_DIRECTIONS FOR THIS TASK_: Should any entry hold a picture, omit that picture and copy the rest of the entry exactly.

_RECORDS TO PROCESS_:
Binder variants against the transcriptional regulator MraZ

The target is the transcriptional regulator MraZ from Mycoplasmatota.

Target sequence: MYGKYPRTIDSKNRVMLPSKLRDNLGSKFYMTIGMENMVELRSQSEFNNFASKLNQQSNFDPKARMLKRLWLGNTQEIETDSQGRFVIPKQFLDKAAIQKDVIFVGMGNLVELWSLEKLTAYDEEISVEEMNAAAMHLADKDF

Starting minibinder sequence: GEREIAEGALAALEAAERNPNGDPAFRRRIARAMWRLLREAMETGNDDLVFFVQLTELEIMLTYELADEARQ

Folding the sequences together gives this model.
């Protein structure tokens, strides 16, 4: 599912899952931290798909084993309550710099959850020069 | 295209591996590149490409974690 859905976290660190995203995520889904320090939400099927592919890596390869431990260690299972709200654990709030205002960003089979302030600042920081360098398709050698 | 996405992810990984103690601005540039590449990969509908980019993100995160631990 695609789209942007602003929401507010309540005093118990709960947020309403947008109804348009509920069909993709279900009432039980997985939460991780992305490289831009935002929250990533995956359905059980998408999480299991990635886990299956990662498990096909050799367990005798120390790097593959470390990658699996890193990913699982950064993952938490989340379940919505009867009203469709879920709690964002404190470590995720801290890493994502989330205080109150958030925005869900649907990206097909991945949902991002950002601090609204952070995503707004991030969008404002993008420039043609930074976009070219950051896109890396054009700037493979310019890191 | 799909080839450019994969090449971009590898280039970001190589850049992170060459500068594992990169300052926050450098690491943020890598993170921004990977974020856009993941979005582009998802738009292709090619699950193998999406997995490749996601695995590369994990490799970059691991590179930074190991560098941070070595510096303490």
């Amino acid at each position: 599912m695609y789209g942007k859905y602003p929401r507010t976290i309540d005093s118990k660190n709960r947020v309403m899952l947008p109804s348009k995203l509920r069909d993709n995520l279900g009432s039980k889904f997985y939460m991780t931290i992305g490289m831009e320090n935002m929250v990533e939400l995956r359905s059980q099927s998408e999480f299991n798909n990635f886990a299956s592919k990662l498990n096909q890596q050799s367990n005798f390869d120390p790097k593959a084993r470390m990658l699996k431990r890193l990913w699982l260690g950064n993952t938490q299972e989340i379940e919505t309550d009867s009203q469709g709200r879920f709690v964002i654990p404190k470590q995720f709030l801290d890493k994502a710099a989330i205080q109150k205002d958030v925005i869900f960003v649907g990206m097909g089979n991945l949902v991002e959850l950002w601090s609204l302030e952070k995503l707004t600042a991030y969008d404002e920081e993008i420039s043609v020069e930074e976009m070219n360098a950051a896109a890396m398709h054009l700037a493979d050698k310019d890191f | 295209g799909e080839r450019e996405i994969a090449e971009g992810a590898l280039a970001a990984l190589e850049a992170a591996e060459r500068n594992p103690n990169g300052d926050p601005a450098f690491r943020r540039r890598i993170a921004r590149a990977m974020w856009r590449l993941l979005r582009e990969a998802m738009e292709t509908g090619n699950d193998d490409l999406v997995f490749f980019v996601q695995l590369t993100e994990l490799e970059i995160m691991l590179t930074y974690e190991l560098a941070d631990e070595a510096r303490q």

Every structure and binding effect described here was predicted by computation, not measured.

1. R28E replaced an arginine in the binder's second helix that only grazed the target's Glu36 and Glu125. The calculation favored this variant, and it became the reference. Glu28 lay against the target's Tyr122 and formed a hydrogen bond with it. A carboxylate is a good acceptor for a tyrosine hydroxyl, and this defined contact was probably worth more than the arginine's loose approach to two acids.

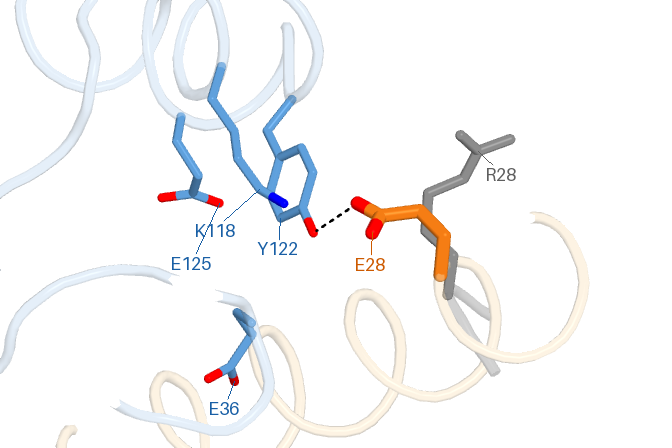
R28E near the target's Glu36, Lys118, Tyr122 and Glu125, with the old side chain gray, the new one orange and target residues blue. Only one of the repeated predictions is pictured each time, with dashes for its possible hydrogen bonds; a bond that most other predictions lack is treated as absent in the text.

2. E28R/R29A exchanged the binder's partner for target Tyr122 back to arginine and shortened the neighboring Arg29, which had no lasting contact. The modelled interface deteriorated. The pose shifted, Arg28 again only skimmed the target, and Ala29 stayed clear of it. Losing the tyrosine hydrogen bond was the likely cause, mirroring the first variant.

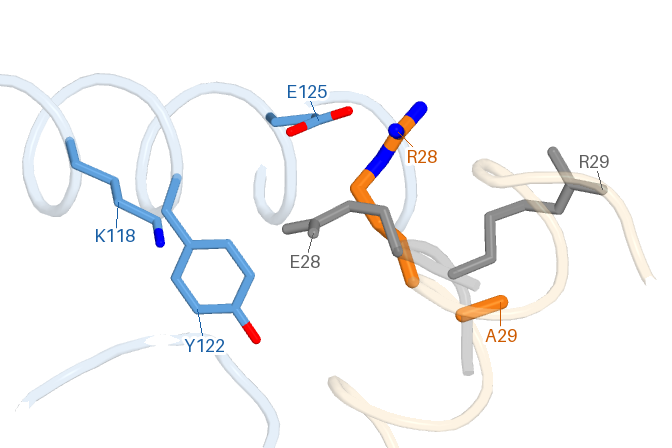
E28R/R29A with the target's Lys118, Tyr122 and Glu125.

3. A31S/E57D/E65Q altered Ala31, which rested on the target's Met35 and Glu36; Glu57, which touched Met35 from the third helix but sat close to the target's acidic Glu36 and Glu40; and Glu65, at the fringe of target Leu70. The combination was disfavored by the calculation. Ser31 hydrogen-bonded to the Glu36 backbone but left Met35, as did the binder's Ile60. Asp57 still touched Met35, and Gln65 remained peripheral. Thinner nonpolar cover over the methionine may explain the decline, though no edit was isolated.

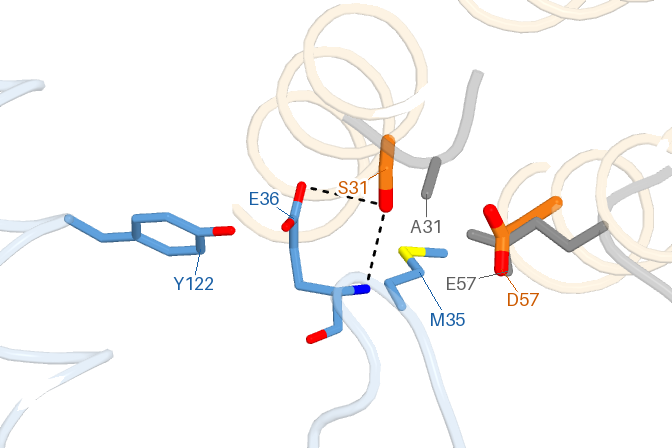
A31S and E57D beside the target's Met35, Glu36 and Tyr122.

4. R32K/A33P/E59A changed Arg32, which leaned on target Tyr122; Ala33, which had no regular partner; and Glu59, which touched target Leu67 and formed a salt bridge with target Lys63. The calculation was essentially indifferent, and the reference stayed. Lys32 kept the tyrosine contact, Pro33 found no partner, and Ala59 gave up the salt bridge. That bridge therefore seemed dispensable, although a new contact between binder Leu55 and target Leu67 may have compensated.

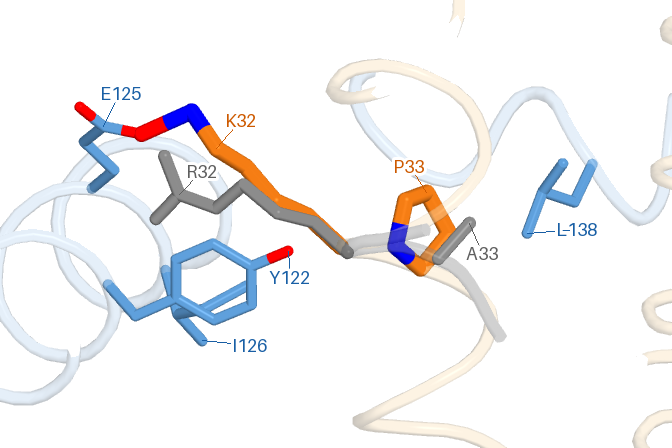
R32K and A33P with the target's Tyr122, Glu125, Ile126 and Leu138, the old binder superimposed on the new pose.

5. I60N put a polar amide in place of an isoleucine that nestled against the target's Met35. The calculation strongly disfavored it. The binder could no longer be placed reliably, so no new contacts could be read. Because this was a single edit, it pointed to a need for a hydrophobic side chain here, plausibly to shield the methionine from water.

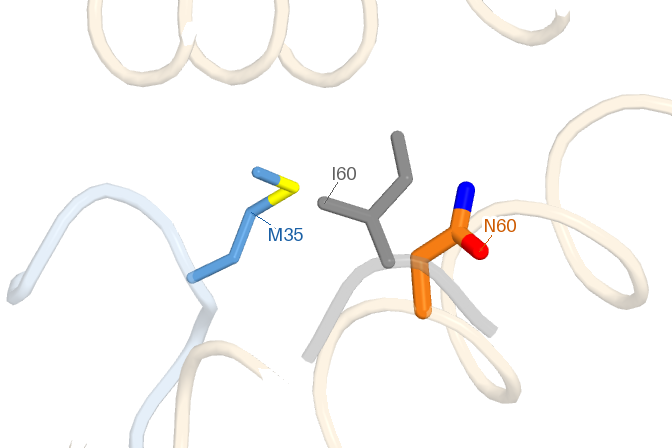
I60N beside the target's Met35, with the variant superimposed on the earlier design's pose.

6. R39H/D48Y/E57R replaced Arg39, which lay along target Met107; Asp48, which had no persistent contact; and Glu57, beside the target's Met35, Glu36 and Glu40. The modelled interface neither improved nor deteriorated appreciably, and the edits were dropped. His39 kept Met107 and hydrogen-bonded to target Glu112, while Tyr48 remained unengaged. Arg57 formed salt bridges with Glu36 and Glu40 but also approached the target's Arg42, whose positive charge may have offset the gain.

_EXPECTED OUTPUT_:
Binder variants against the transcriptional regulator MraZ

The target is the transcriptional regulator MraZ from Mycoplasmatota.

Target sequence: MYGKYPRTIDSKNRVMLPSKLRDNLGSKFYMTIGMENMVELRSQSEFNNFASKLNQQSNFDPKARMLKRLWLGNTQEIETDSQGRFVIPKQFLDKAAIQKDVIFVGMGNLVELWSLEKLTAYDEEISVEEMNAAAMHLADKDF

Starting minibinder sequence: GEREIAEGALAALEAAERNPNGDPAFRRRIARAMWRLLREAMETGNDDLVFFVQLTELEIMLTYELADEARQ

Folding the sequences together gives this model.
């Protein structure tokens, strides 16, 4: 599912899952931290798909084993309550710099959850020069 | 295209591996590149490409974690 859905976290660190995203995520889904320090939400099927592919890596390869431990260690299972709200654990709030205002960003089979302030600042920081360098398709050698 | 996405992810990984103690601005540039590449990969509908980019993100995160631990 695609789209942007602003929401507010309540005093118990709960947020309403947008109804348009509920069909993709279900009432039980997985939460991780992305490289831009935002929250990533995956359905059980998408999480299991990635886990299956990662498990096909050799367990005798120390790097593959470390990658699996890193990913699982950064993952938490989340379940919505009867009203469709879920709690964002404190470590995720801290890493994502989330205080109150958030925005869900649907990206097909991945949902991002950002601090609204952070995503707004991030969008404002993008420039043609930074976009070219950051896109890396054009700037493979310019890191 | 799909080839450019994969090449971009590898280039970001190589850049992170060459500068594992990169300052926050450098690491943020890598993170921004990977974020856009993941979005582009998802738009292709090619699950193998999406997995490749996601695995590369994990490799970059691991590179930074190991560098941070070595510096303490």
């Amino acid at each position: 599912m695609y789209g942007k859905y602003p929401r507010t976290i309540d005093s118990k660190n709960r947020v309403m899952l947008p109804s348009k995203l509920r069909d993709n995520l279900g009432s039980k889904f997985y939460m991780t931290i992305g490289m831009e320090n935002m929250v990533e939400l995956r359905s059980q099927s998408e999480f299991n798909n990635f886990a299956s592919k990662l498990n096909q890596q050799s367990n005798f390869d120390p790097k593959a084993r470390m990658l699996k431990r890193l990913w699982l260690g950064n993952t938490q299972e989340i379940e919505t309550d009867s009203q469709g709200r879920f709690v964002i654990p404190k470590q995720f709030l801290d890493k994502a710099a989330i205080q109150k205002d958030v925005i869900f960003v649907g990206m097909g089979n991945l949902v991002e959850l950002w601090s609204l302030e952070k995503l707004t600042a991030y969008d404002e920081e993008i420039s043609v020069e930074e976009m070219n360098a950051a896109a890396m398709h054009l700037a493979d050698k310019d890191f | 295209g799909e080839r450019e996405i994969a090449e971009g992810a590898l280039a970001a990984l190589e850049a992170a591996e060459r500068n594992p103690n990169g300052d926050p601005a450098f690491r943020r540039r890598i993170a921004r590149a990977m974020w856009r590449l993941l979005r582009e990969a998802m738009e292709t509908g090619n699950d193998d490409l999406v997995f490749f980019v996601q695995l590369t993100e994990l490799e970059i995160m691991l590179t930074y974690e190991l560098a941070d631990e070595a510096r303490q």

Every structure and binding effect described here was predicted by computation, not measured.

1. R28E replaced an arginine in the binder's second helix that only grazed the target's Glu36 and Glu125. The calculation favored this variant, and it became the reference. Glu28 lay against the target's Tyr122 and formed a hydrogen bond with it. A carboxylate is a good acceptor for a tyrosine hydroxyl, and this defined contact was probably worth more than the arginine's loose approach to two acids.

R28E near the target's Glu36, Lys118, Tyr122 and Glu125, with the old side chain gray, the new one orange and target residues blue. Only one of the repeated predictions is pictured each time, with dashes for its possible hydrogen bonds; a bond that most other predictions lack is treated as absent in the text.

2. E28R/R29A exchanged the binder's partner for target Tyr122 back to arginine and shortened the neighboring Arg29, which had no lasting contact. The modelled interface deteriorated. The pose shifted, Arg28 again only skimmed the target, and Ala29 stayed clear of it. Losing the tyrosine hydrogen bond was the likely cause, mirroring the first variant.

E28R/R29A with the target's Lys118, Tyr122 and Glu125.

3. A31S/E57D/E65Q altered Ala31, which rested on the target's Met35 and Glu36; Glu57, which touched Met35 from the third helix but sat close to the target's acidic Glu36 and Glu40; and Glu65, at the fringe of target Leu70. The combination was disfavored by the calculation. Ser31 hydrogen-bonded to the Glu36 backbone but left Met35, as did the binder's Ile60. Asp57 still touched Met35, and Gln65 remained peripheral. Thinner nonpolar cover over the methionine may explain the decline, though no edit was isolated.

A31S and E57D beside the target's Met35, Glu36 and Tyr122.

4. R32K/A33P/E59A changed Arg32, which leaned on target Tyr122; Ala33, which had no regular partner; and Glu59, which touched target Leu67 and formed a salt bridge with target Lys63. The calculation was essentially indifferent, and the reference stayed. Lys32 kept the tyrosine contact, Pro33 found no partner, and Ala59 gave up the salt bridge. That bridge therefore seemed dispensable, although a new contact between binder Leu55 and target Leu67 may have compensated.

R32K and A33P with the target's Tyr122, Glu125, Ile126 and Leu138, the old binder superimposed on the new pose.

5. I60N put a polar amide in place of an isoleucine that nestled against the target's Met35. The calculation strongly disfavored it. The binder could no longer be placed reliably, so no new contacts could be read. Because this was a single edit, it pointed to a need for a hydrophobic side chain here, plausibly to shield the methionine from water.

I60N beside the target's Met35, with the variant superimposed on the earlier design's pose.

6. R39H/D48Y/E57R replaced Arg39, which lay along target Met107; Asp48, which had no persistent contact; and Glu57, beside the target's Met35, Glu36 and Glu40. The modelled interface neither improved nor deteriorated appreciably, and the edits were dropped. His39 kept Met107 and hydrogen-bonded to target Glu112, while Tyr48 remained unengaged. Arg57 formed salt bridges with Glu36 and Glu40 but also approached the target's Arg42, whose positive charge may have offset the gain.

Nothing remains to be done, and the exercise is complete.